German Finance Minister Wolfgang Schäuble no longer believes Greece can be saved from bankruptcy, and has convinced the Merkel Cabinet that future planning should now be the priority. This planning is examining in minute detail the ramifications of various ways to both present the insolvency to the markets, and explain what the fiscal practicalities of Greece’s future will be.
But already, the CDU big players are split by the question of whether Greece stays in or out of the eurozone. Hesse State Governor Volker Bouffier is close to the banking community in Frankfurt, as the financial centre of Europe comes under his jurisdiction. He, along with a sizeable group within the CDU, is urging Chancellor Angela Merkel to demand an immediate EU Treaty change to allow for Greek departure. But Finance Minister Schäuble is understood to prefer a scheme under which Greece would remain in the Union, and direct lines of credit help would be opened to ClubMed debtors cut off from the markets.
At the emergency crisis summit in late July, the European Financial Stability Facility (EFSF) was lined up to be given further power and more imaginative approaches to the supply of emergency credit lines to debtors in distress. The Schäuble plan would keep credit coming from the fund (for Italy and Spain) assuming those and other countries were unable to borrow following a Greek collapse.
But in an explosive new development, it seems that Herr Schäuble also wants another new ESFS instrument to be available to those banks unable to withstand the impact of Greek default. Given the source of the ESFS funds, this is simply a thinly disguised taxpayer bailout of the banks. But significantly, it supports the growing belief among analysts (especially in the light of Christine Lagarde’s recent recapitalisation demands) that several eurozone banks are in difficulties already.
The strategy being fleshed out by Wolfgang Schäuble must, of course, involve an increase in the ESFS’s size: to keep that many banks going as well as two to three sovereigns would require at the very least a quadrupling of the fund. This would in turn require the other eurozone members to contribute. One is left wondering which of those can still afford to get involved in such an expanded rescue operation: even France – an incontinent spender over the years – now admits that it too has a deficit growing alarmingly. It is the thought of Germany left alone in the Gary Cooper role that terrifies Volker Bouffier and those like him among the anti-Greek hawks in the Bundestag.

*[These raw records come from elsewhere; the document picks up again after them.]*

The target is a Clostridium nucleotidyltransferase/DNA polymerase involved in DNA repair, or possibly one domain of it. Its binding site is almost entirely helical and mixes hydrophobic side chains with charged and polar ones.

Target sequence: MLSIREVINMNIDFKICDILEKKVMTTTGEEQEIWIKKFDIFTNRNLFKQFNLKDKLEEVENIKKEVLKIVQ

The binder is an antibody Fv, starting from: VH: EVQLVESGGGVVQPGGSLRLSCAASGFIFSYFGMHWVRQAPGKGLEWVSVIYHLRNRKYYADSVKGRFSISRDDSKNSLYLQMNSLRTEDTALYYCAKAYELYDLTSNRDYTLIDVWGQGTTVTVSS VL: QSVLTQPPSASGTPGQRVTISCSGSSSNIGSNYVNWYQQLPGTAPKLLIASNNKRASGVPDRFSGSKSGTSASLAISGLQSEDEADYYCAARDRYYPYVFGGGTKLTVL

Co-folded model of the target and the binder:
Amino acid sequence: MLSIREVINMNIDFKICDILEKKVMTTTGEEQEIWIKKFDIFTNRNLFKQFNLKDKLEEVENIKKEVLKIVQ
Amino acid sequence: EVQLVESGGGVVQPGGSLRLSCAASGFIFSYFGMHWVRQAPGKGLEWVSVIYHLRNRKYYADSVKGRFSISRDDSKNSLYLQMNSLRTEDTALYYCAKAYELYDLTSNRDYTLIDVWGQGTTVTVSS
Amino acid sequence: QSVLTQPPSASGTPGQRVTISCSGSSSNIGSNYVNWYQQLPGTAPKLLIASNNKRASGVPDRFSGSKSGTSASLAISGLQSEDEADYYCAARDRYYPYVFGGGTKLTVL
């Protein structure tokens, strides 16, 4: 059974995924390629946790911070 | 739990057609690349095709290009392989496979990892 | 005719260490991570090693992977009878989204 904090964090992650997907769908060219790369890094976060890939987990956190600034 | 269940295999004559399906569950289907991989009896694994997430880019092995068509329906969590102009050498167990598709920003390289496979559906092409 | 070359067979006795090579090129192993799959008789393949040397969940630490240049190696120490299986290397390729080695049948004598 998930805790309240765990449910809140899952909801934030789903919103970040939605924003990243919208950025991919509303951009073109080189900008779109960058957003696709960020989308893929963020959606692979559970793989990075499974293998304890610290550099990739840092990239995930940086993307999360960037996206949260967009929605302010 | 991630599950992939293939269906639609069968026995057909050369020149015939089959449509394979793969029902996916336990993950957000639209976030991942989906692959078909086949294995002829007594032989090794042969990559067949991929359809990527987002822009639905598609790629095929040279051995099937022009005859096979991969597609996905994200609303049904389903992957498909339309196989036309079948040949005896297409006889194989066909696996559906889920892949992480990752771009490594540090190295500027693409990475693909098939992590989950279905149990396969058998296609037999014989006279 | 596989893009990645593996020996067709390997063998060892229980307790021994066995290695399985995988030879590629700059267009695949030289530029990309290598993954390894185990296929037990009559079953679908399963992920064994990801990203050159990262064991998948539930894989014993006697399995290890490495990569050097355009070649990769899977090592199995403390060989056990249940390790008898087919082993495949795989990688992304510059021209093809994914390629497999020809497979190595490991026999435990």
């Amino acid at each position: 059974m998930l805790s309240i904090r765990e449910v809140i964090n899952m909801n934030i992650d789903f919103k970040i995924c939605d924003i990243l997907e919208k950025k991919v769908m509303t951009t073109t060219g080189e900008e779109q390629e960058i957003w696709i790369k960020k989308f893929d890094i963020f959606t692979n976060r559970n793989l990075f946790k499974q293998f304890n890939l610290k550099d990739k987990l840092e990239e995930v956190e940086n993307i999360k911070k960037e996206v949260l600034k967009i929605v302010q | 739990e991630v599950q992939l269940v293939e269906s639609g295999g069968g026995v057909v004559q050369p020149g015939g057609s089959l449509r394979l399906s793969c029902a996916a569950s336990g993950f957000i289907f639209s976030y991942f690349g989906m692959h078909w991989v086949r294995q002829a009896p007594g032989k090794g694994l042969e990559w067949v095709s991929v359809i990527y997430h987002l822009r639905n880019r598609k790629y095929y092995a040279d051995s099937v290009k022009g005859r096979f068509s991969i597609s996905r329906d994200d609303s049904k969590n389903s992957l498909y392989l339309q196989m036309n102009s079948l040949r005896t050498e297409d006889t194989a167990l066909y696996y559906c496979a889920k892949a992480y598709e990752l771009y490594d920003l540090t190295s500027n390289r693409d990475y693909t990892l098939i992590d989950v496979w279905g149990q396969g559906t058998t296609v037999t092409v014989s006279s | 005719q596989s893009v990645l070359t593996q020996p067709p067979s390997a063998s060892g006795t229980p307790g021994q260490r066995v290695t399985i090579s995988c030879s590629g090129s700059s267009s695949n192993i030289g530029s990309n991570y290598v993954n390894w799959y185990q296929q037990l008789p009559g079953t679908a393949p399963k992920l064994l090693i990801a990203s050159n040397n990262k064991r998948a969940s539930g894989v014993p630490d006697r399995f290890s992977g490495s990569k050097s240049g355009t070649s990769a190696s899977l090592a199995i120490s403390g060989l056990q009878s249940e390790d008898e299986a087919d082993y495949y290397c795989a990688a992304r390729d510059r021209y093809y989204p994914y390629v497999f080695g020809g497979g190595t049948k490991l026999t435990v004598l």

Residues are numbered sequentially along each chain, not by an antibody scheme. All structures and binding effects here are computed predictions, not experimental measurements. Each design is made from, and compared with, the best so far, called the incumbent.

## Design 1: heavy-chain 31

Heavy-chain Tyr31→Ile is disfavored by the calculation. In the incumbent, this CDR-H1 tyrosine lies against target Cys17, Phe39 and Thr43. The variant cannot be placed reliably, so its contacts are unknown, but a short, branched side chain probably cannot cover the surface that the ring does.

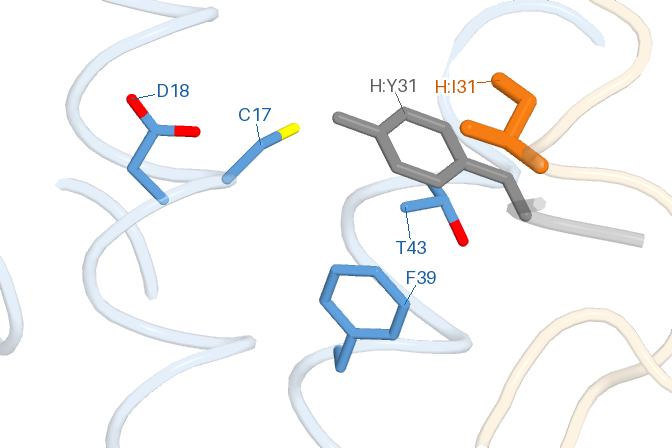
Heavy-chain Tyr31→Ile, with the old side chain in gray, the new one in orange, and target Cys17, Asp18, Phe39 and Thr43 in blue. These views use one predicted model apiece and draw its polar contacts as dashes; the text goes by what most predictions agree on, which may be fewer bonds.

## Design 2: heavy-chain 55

They argue that a rapid exit of hopeless debtors from the eurozone is the cleanest way to contain the disaster.
Today, the ‘Troika’ inspection committee will report officially to eurocrats on Greek austerity progress. It is widely accepted that Greece is in default of the Bailout terms. Technically, the country is insolvent. Legally, the IMF thus cannot lend it any more money. But the banks aren’t strong enough to take the hit. And nobody dares ask the taxpayer to fork out again….which would, anyway, slow down the EU economy even more.
Hence the Schäuble strategy. It can’t work, because it’s too late for any of this now. The EU is heading for an almighty train wreck, and there are no brakes strong enough to stop it.